The movement by same sex couples to have their relationships recognized by the state began more than thirty years ago in the early 1970’s, when lesbian and gay couples began applying for marriage licenses, asking courts to allow one partner to adopt the other, as well as taking other steps to try and legally cement their relationships. The vast majority of these efforts failed. A few examples will serve to illustrate the bigotry these people faced from within the judicial system itself. In Baker vs. Nelson (Minnesota, 1971), a gay male couple argued that the absence of sex-specific language in the Minnesota statute was evidence of the legislature’s intent to authorize same-sex marriages. The couple also claimed that prohibiting them from marrying was a denial of their due process and equal protection rights under the Constitution.
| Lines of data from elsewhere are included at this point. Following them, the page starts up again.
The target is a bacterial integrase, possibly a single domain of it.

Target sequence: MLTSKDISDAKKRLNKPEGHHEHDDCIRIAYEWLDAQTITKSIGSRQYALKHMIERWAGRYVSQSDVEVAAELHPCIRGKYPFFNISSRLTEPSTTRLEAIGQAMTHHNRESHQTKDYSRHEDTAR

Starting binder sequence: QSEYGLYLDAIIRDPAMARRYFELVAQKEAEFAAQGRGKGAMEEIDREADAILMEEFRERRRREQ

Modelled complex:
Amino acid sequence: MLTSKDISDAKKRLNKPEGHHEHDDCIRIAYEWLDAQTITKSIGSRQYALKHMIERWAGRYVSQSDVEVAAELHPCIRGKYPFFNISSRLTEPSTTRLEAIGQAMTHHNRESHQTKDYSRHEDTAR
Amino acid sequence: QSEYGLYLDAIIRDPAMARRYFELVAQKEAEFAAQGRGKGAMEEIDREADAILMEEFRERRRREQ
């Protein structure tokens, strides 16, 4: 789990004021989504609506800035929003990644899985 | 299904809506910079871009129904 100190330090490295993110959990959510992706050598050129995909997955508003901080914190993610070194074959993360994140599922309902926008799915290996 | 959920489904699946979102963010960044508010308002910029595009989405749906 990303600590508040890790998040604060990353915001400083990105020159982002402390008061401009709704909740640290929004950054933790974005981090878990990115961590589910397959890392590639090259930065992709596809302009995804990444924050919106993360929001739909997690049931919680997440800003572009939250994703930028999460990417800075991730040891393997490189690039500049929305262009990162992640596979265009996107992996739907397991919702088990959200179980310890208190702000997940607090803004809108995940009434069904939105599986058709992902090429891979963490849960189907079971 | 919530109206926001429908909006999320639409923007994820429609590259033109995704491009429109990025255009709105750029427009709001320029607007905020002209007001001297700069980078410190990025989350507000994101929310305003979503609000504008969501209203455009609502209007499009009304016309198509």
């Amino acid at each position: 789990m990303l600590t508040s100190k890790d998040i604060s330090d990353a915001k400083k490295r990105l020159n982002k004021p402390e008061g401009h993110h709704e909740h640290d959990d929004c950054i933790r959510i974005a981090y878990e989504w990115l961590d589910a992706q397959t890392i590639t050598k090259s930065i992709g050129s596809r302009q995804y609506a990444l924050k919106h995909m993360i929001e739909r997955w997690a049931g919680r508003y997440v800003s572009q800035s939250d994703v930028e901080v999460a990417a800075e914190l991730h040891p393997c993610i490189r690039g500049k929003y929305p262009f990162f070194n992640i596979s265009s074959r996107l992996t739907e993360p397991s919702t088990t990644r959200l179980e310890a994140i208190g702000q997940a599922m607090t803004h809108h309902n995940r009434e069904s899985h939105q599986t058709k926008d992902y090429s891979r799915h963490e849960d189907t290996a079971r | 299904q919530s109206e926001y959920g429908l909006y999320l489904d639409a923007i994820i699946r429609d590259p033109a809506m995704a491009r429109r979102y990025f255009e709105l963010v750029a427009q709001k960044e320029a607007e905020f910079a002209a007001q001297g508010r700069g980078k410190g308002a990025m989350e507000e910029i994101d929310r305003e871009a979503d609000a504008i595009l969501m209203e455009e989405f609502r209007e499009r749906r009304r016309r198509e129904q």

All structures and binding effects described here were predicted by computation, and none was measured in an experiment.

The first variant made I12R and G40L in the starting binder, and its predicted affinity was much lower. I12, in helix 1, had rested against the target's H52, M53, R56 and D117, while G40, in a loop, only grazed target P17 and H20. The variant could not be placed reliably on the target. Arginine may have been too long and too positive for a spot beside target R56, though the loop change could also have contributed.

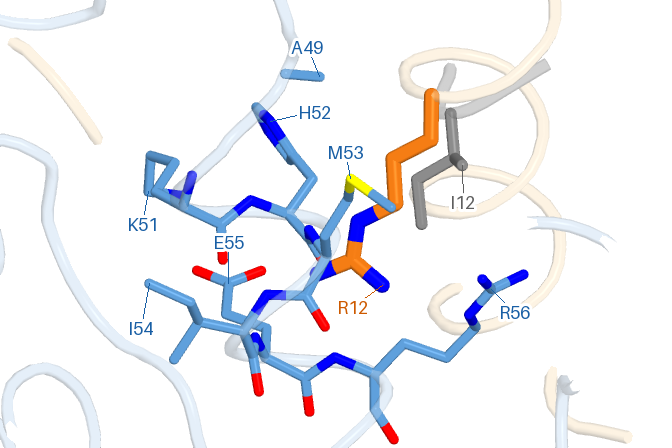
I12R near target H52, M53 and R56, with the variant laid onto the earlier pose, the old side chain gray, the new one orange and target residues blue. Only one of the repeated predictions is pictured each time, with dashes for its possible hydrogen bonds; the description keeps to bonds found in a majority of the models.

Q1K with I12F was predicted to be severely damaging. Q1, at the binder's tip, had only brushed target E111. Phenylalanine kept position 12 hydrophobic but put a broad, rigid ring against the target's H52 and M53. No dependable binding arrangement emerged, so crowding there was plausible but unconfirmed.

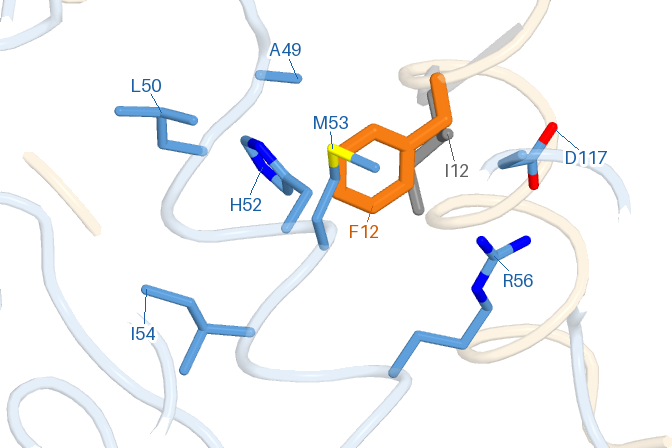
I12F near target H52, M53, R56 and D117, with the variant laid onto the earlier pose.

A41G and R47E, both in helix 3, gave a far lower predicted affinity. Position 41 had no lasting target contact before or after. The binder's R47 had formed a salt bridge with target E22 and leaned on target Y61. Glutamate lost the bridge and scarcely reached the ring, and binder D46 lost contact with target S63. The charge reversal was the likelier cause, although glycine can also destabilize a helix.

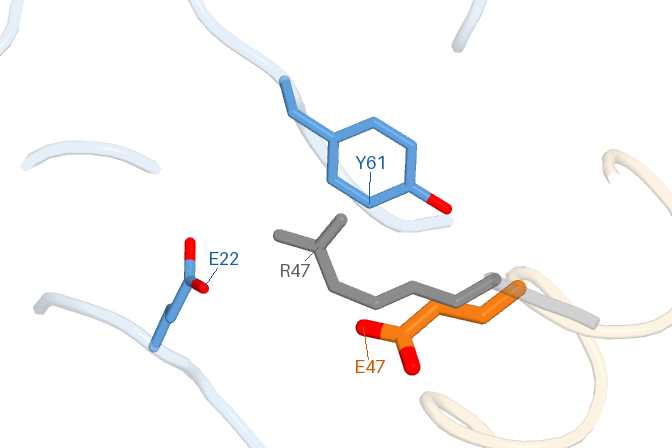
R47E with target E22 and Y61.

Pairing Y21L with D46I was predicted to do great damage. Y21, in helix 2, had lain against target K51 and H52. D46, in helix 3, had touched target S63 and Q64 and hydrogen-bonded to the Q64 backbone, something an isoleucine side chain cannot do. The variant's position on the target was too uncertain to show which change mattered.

The court simply stated that “we do not find support for [these arguments] in any decision of the United States Supreme Court”. Two years later in Jones vs. Hallahan (Kentucky, 1973), a lesbian couple argued that denying them a marriage license deprived them of the right to marry, the right to associate, and the right to freely exercise their religion. The court refused to address the constitutional issues, stating that “the relationship proposed does not authorize the issuance of a marriage license because what they propose is not a marriage”. Finally, in Thorton vs. Timmers (Ohio, 1975), a lesbian couple was denied a marriage license, and the court concluded that “it is the express legislative intent that those persons who may be joined in marriage must be of different sexes”.
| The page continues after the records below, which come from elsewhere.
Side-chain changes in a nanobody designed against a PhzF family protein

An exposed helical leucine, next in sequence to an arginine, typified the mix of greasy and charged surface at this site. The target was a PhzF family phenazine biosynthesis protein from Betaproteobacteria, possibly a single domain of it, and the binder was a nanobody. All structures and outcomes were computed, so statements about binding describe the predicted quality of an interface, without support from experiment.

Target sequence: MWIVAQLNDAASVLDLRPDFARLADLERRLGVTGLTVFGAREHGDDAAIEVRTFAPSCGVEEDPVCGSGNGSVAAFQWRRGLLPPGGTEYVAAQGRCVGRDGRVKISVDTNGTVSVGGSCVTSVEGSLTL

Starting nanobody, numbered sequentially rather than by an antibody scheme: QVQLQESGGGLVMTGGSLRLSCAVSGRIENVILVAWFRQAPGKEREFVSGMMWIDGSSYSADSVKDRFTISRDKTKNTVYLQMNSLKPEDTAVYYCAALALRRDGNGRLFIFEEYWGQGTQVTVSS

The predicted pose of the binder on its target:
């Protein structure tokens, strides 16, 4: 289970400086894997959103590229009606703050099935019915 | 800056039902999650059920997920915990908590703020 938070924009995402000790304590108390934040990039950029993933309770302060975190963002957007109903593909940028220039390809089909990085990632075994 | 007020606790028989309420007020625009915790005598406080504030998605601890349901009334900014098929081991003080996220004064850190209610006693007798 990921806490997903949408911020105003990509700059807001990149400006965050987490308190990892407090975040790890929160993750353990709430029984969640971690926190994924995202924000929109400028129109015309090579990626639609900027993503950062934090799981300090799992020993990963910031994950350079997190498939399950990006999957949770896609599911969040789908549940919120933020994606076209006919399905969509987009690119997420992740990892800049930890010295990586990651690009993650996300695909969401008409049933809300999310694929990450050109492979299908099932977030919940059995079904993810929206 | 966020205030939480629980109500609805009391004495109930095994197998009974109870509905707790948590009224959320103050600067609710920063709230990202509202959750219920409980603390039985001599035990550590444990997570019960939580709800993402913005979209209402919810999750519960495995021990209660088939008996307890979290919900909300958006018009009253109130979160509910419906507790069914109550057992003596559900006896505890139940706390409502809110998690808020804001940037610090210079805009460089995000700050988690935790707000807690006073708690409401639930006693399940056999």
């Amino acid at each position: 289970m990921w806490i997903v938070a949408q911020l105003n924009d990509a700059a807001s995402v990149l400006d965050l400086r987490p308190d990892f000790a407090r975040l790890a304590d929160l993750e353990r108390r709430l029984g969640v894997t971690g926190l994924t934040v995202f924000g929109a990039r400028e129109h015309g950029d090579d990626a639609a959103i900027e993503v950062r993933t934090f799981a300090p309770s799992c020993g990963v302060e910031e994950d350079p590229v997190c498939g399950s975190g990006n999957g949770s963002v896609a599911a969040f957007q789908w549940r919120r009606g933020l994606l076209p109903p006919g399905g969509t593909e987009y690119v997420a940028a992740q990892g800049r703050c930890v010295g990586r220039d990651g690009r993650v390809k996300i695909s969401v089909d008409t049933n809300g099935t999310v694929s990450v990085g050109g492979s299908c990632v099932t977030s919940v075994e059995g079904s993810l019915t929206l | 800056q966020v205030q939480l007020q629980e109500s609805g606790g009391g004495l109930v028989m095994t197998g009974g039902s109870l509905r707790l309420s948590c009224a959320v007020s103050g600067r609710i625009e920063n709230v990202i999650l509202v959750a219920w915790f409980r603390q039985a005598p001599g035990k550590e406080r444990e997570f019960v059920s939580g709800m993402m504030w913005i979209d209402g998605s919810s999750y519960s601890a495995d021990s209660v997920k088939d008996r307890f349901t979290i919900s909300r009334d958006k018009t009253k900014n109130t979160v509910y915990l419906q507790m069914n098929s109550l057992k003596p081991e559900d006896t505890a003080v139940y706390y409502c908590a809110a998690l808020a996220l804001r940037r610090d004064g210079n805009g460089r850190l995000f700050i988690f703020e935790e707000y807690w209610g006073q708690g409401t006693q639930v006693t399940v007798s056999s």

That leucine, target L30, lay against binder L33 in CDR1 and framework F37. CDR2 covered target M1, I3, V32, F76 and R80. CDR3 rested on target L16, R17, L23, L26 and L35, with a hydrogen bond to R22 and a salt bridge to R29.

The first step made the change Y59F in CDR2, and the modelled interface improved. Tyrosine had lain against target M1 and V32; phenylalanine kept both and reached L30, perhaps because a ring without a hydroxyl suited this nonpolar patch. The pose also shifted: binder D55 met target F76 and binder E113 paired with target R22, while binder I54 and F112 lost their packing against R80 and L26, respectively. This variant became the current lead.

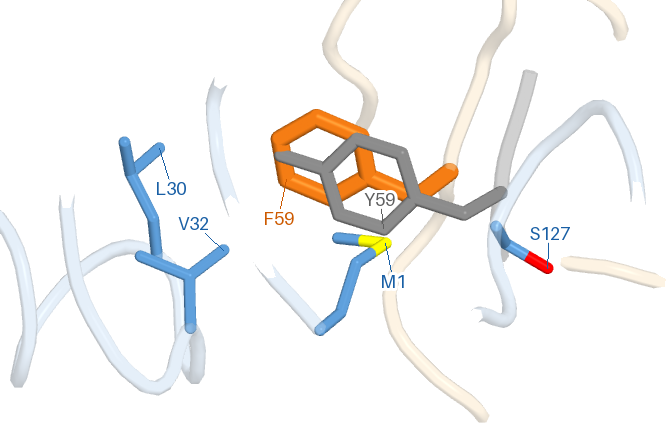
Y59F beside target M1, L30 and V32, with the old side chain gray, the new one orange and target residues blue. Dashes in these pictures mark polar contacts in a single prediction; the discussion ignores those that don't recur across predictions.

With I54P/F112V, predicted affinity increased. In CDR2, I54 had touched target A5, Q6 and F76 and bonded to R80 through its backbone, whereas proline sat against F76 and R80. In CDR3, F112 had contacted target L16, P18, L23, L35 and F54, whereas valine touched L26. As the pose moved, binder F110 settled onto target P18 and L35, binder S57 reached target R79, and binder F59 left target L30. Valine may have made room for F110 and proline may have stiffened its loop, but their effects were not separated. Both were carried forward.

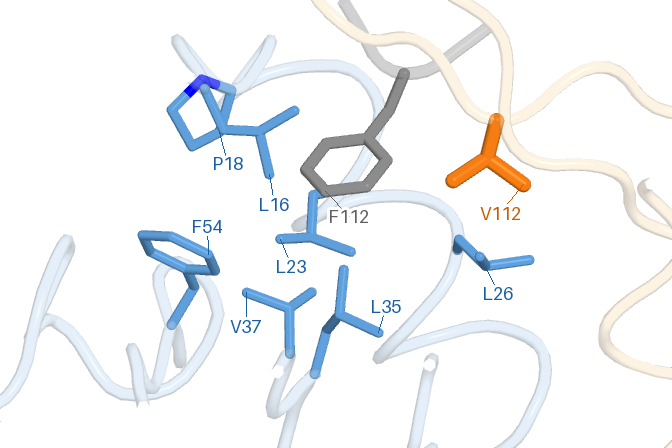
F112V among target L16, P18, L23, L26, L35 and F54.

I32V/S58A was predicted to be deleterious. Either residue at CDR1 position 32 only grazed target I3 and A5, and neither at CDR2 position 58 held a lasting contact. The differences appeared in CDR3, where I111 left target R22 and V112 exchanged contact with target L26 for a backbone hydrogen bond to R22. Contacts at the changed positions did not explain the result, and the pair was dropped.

By the mid-1980’s, after more than a decade of defeats, the emphasis of those supporting same sex unions changed to seeking “domestic partnership” recognition for same-sex couples. The concept of domestic partnership was born out the realization that despite the fact that only an estimated 10% of American families are made up of a working husband, a stay-at-home wife, and children, our legal and social systems still provided benefits and protections based on that model. Domestic partners are unmarried couples (same sex or opposite sex) who live together and seek economic and non-economic benefits which are granted to their married counterparts. These benefits include things like health, dental and vision insurance, sickness and bereavement leave, accident and life insurance, death benefits, parental leave (for a child of your co-parent), housing rights and tuition reduction, and use of recreational facilities. In the early to mid-1990’s the desire to have the official recognition of marriage accorded to their relationships reemerged and many couples once again began applying for marriage licenses and suing their states when their requests were denied.
Only time and public pressure will determine if this decades old fight is to be won or lost, but one thing is clear: given the current rise in homophobic legislation and the insidious silence of this reaction, we must all be on our guard or else we as a community may one day lose everything that we have gained without even knowing it.